LubChansky: Yeah, I think I still agree with myself! It’s also easy to wonder if your desires are being sold to you…but I think our desires are still taken seriously. However, I think the biggest impact is essential. The transition is prohibitively expensive. Even if we get a lot of the care covered by insurance, it takes into consideration all sorts of surgical recovery, including jobs that many of us can’t afford. Preparing without insurance is prohibitively expensive. Capitalism needs that lower class, and the strange people are just one of them. Being poor is scary to your body.
Photo credit: Mattie Lubchansky/Pantheon
Kaplan: What impact do you hope that this administration will have in its attempt to erase trans people from public life?
LubChansky: I have no illusions about Republicans and Terf maniacs picking up this book and blowing their minds away. That said, I think it’s really important for trans people to create a culture. We should be in the library, in the bookstore, in your home. I feel very privileged to be able to live there and I take it seriously. I clearly hope that CIS people will read it, but I want to create a trans culture for trans people.

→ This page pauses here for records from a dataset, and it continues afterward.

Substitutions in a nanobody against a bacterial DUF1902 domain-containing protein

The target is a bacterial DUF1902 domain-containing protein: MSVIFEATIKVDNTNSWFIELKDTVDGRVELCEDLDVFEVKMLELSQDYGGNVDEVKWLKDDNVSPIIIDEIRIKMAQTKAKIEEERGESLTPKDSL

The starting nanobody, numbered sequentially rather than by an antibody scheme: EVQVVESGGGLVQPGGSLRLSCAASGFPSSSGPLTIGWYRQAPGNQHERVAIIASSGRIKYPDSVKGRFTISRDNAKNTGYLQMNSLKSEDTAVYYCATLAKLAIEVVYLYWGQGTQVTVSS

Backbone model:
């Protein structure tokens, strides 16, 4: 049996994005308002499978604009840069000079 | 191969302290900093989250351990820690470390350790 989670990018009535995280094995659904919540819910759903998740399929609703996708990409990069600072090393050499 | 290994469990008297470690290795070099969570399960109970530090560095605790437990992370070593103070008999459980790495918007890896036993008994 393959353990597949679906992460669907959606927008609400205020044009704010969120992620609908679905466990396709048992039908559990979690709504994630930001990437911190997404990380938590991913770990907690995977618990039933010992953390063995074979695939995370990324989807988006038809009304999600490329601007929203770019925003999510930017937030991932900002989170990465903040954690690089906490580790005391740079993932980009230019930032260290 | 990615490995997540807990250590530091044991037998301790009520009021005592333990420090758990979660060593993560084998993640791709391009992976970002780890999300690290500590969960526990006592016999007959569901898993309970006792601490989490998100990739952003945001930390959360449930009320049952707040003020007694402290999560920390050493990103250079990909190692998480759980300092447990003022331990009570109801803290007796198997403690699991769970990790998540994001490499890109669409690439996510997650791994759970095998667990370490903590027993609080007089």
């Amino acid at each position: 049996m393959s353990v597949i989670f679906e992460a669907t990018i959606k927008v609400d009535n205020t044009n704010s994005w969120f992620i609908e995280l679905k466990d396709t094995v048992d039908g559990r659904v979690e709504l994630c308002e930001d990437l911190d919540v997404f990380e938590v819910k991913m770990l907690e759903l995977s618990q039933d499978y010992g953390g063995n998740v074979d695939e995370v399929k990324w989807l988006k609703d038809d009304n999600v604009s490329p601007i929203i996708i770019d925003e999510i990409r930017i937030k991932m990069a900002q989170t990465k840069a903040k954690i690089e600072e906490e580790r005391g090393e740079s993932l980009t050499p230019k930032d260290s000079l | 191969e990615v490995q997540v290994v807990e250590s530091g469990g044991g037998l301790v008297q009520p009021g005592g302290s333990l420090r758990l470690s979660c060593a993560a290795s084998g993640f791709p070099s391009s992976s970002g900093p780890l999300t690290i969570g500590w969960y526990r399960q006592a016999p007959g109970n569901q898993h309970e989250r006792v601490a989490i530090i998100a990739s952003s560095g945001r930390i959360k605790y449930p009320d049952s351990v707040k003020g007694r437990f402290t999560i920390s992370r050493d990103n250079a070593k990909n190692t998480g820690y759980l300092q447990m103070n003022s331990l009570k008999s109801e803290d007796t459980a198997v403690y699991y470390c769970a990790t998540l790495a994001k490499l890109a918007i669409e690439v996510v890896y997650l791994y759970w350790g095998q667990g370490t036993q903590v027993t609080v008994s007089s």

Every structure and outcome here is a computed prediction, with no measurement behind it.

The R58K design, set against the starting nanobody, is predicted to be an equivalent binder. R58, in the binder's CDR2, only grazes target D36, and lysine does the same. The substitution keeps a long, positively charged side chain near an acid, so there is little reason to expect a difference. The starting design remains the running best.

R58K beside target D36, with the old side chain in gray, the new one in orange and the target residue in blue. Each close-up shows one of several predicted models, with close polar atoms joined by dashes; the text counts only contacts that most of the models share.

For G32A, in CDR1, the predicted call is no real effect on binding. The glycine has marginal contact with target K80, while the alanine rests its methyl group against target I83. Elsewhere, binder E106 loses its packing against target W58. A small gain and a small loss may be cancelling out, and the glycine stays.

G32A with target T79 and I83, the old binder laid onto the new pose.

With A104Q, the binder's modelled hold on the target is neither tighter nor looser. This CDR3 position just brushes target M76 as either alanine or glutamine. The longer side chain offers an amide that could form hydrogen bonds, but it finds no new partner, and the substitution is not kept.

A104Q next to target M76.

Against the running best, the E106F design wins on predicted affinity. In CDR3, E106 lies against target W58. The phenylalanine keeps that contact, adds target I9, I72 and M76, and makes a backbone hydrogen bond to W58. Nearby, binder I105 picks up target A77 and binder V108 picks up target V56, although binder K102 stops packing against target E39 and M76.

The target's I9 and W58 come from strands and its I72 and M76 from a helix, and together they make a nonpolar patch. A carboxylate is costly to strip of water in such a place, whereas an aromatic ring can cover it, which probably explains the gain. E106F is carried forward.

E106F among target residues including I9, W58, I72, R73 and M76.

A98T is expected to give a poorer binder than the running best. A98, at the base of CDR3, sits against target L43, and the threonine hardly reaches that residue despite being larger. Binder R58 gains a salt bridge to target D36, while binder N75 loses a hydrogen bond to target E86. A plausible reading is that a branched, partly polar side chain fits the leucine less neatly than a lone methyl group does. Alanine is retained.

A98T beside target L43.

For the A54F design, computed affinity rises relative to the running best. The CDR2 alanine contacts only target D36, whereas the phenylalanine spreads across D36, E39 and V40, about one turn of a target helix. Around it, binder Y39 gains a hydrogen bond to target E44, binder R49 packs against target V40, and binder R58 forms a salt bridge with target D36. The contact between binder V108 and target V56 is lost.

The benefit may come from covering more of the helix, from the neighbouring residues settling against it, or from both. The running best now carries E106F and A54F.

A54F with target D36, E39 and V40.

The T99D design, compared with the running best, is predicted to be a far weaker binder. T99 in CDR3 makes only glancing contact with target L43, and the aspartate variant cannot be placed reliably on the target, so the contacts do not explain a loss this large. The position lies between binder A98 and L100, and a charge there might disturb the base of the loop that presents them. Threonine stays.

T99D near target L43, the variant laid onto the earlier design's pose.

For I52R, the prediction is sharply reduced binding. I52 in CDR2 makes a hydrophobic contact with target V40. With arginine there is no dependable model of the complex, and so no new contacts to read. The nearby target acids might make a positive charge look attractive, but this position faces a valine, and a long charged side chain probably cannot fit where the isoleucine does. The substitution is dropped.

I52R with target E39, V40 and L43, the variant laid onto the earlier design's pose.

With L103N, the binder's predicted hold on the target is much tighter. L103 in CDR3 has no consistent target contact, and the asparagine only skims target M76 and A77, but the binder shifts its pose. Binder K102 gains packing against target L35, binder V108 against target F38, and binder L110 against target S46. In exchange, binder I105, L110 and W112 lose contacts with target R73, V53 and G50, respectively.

Another important thing for me is that there is a lot about sex and sexual desires in this book. Transsexuality is demonized to an extraordinary degree. But I don’t think we need to do anything to taste ourselves anymore. No matter how small we become, they’re going to call us perverts. There’s no reason to play that game anymore.
Kaplan: You previously mentioned that your work is always political. What role does comics play in political resistance?
LubChansky: I know there are a lot of people who do really political work that I think is changing their minds and hearts, but I’m a little more tired of that aspect. I don’t think anyone can change their minds with books. But what I’m kind of a horny optimist is that people change their minds. They really do it in their own words. This is also an organisational mechanism. You can become a small pebble that rolls down the hillside, and suddenly the person who hears your story will experience an avalanche.
Photo credit: Mattie Lubchansky/Pantheon
Kaplan: You are well known for working in nibs and other short comics. How does the artistic process of creating short form comics compare to long comics?
LubChansky: This is a completely different skill I’ve had to learn in the last few projects. The big thing I had to teach myself was patience. I work pretty quickly, but still only finishes 4 or 5 pages per week. So you really have to really commit to seeing it, and you can’t get an immediate dopamine hit of public responses to work – I finished simplicity over a year ago, and I just had it in my hands today (!). So you really caught me, but I feel it is extremely valuable.
Kaplan: Is there anything else you would like to add?
LubChansky: I really hope this strange, horny chord book will find an audience. I’m very proud of that. And people should know that it is horny.
(Featured image: Pantheon/Sylvie Rosokoff)
Pre-order Mattie Lubchansky’s latest graphic novel, “Simplicity”!